Pringle, the crotchety old lawyer who knew the secret of the will,
vanished mysteriously at the end of the second scene. In the third, the reporter and the granddaughter, who’d formed a somewhat bickering team, decided to hunt for the old man. The veteran actor Andrew Truett was playing the lawyer.
When they were alone in the living room, with lightning flashing and thunder booming outside in the stormy night, Elena Styverson said, “You know, Mr. Scanlon, in the movies they always—”
“Hey, kid, you can call me Jake. All my friends do.”

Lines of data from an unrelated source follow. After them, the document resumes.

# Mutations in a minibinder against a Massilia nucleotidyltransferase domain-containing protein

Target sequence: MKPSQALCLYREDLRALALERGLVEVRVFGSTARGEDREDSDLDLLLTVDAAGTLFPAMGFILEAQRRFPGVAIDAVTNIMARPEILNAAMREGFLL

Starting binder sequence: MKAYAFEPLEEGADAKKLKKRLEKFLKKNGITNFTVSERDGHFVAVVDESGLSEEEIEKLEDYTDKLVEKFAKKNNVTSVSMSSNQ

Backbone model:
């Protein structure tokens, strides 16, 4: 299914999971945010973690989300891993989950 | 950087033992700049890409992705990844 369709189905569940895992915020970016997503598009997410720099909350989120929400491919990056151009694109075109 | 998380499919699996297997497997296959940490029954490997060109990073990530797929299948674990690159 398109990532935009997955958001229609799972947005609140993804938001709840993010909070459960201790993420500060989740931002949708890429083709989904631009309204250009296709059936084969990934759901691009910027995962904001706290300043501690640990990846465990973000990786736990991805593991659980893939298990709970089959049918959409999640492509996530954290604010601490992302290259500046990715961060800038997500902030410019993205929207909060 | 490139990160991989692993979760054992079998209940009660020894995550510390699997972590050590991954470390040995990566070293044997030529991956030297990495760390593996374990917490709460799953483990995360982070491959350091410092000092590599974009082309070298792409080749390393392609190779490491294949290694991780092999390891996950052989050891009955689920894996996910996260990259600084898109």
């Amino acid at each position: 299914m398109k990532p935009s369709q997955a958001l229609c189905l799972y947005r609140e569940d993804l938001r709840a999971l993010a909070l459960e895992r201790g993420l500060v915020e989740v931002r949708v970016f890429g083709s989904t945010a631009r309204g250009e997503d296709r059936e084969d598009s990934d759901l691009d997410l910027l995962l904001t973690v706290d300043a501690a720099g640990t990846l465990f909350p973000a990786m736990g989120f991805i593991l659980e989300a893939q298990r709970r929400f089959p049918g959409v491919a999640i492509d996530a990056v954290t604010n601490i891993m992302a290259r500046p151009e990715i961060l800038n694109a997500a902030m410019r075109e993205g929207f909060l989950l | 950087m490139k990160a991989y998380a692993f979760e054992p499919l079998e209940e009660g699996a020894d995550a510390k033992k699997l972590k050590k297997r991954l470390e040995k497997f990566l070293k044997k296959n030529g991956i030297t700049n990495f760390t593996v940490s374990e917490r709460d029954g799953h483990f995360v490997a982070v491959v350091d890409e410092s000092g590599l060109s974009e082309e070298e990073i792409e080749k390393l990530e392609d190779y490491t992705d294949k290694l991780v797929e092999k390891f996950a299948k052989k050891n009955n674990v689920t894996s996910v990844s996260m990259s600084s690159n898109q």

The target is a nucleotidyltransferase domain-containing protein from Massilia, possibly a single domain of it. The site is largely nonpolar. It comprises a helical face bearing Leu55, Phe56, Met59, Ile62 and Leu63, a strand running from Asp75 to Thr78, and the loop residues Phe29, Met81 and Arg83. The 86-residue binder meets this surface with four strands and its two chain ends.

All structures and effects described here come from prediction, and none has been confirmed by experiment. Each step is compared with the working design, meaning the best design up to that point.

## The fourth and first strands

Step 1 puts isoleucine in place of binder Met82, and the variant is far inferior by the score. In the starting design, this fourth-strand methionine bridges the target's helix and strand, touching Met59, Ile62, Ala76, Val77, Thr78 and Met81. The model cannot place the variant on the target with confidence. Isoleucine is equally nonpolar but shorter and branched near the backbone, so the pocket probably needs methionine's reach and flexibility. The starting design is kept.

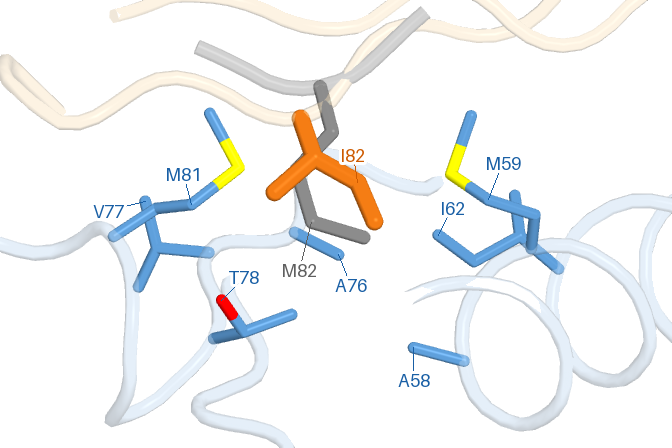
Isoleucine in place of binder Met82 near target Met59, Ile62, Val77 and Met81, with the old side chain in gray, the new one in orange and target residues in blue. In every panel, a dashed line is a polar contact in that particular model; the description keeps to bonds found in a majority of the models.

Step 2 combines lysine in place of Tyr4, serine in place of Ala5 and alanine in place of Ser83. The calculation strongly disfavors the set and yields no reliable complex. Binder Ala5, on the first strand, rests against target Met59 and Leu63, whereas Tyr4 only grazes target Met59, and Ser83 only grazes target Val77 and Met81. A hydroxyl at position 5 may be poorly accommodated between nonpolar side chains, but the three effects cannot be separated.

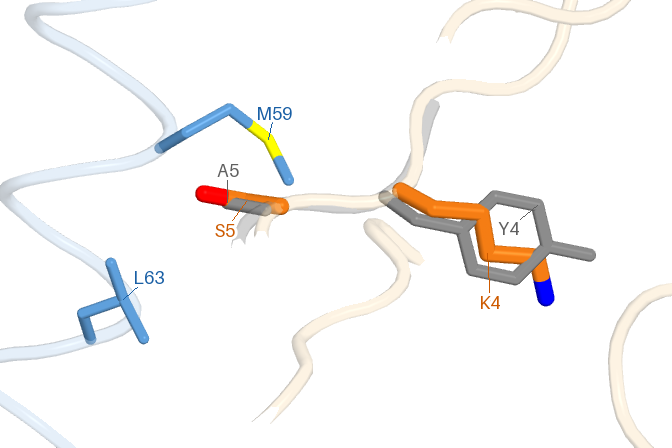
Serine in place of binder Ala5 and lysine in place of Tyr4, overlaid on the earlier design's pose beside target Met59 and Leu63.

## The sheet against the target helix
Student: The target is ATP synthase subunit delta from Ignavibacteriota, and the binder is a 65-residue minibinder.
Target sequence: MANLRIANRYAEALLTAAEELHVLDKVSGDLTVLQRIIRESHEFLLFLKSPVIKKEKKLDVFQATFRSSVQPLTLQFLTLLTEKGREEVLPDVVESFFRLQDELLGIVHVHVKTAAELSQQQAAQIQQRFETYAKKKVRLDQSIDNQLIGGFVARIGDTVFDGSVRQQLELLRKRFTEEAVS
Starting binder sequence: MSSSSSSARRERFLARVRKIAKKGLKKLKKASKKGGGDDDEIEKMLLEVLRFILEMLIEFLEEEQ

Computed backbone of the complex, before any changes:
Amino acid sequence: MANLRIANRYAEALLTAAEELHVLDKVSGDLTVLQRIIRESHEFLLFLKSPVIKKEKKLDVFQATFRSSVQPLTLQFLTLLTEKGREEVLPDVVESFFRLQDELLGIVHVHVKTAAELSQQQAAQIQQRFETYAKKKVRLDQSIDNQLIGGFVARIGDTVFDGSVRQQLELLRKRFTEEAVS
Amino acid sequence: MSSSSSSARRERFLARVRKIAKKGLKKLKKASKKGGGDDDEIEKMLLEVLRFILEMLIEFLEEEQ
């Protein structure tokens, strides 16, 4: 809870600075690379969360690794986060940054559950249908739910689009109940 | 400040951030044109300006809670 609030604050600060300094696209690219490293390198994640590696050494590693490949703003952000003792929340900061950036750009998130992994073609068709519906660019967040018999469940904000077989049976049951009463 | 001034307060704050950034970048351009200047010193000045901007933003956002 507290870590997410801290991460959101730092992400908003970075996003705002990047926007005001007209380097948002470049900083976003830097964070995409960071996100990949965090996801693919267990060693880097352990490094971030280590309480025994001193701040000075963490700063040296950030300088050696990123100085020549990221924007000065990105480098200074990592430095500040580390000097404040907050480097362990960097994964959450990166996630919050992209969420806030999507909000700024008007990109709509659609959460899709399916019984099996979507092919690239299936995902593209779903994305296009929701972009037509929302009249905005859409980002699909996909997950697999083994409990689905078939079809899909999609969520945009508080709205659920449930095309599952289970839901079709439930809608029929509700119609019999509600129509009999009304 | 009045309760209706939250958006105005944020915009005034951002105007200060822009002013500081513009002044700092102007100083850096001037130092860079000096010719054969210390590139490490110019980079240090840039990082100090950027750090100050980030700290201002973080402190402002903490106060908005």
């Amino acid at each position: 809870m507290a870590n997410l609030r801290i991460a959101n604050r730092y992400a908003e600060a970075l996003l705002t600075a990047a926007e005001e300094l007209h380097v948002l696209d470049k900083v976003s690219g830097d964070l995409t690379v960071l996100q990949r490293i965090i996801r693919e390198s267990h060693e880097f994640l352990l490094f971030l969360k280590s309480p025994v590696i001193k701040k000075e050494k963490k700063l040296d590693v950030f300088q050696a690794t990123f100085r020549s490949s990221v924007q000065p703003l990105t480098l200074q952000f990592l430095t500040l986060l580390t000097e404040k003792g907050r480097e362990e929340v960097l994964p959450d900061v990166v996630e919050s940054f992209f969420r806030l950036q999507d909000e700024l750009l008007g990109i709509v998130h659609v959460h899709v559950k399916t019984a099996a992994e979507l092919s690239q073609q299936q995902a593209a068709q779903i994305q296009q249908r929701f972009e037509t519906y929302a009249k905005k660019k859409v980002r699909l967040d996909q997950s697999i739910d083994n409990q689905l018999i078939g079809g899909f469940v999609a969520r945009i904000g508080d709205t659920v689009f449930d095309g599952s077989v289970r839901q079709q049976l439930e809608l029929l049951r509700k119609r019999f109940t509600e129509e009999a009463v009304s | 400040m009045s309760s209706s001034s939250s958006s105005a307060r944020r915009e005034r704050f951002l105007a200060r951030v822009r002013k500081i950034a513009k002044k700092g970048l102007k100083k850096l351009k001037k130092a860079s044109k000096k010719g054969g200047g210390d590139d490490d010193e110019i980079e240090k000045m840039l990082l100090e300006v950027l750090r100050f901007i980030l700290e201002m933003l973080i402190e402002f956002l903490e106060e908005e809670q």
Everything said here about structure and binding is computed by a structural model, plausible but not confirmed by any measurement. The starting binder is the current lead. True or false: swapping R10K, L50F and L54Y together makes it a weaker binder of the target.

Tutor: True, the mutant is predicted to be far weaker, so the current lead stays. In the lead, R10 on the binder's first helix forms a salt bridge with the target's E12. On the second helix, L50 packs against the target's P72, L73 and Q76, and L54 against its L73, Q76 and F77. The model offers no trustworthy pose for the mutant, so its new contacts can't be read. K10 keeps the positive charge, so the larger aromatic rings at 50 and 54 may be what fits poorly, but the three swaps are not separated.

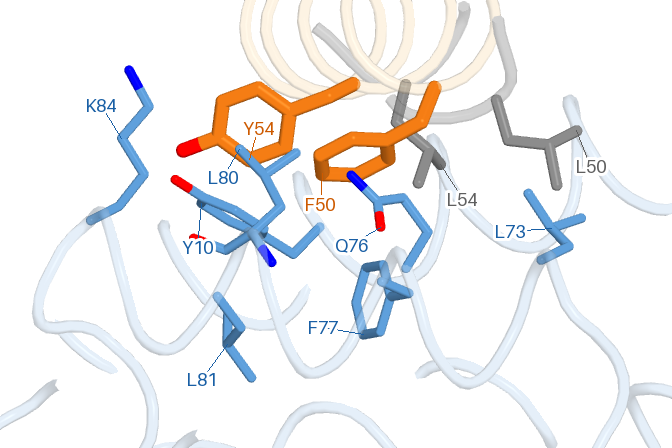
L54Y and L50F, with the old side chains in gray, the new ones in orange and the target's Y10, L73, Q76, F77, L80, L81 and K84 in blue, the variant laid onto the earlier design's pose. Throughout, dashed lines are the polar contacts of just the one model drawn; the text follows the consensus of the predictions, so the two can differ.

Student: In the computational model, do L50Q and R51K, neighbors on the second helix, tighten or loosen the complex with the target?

She smiled, moving toward a closet door. “Okay, Jake.”
“And you were saying, sweetheart?”
“Oh, that in the movies they always find missing people stowed in the closet.”
Washburn laughed, pushing his hat brim up. “That’s only in the movies.”
“Even so, Mr.—I mean, Jake. Even so, we’d better look and make sure Mr. Pringle hasn’t gotten in there somehow.”
Laughing, Washburn strode to the closet door and took hold of the knob and turned it. “Come out of there, Pringle, old boy.”
He yanked the door open.
A body fell out and slammed onto the Persian carpet with an echoing thud.
Elena Styverson screamed.
Washburn started to put an arm around her, then stepped back and said, “Holy Christ, that’s not a dummy.”
Dian, exhaling sharply, gripped Groucho’s arm. “My god, it’s Manheim.”
“That it is,” he agreed. “And this time it looks like he’s really dead.”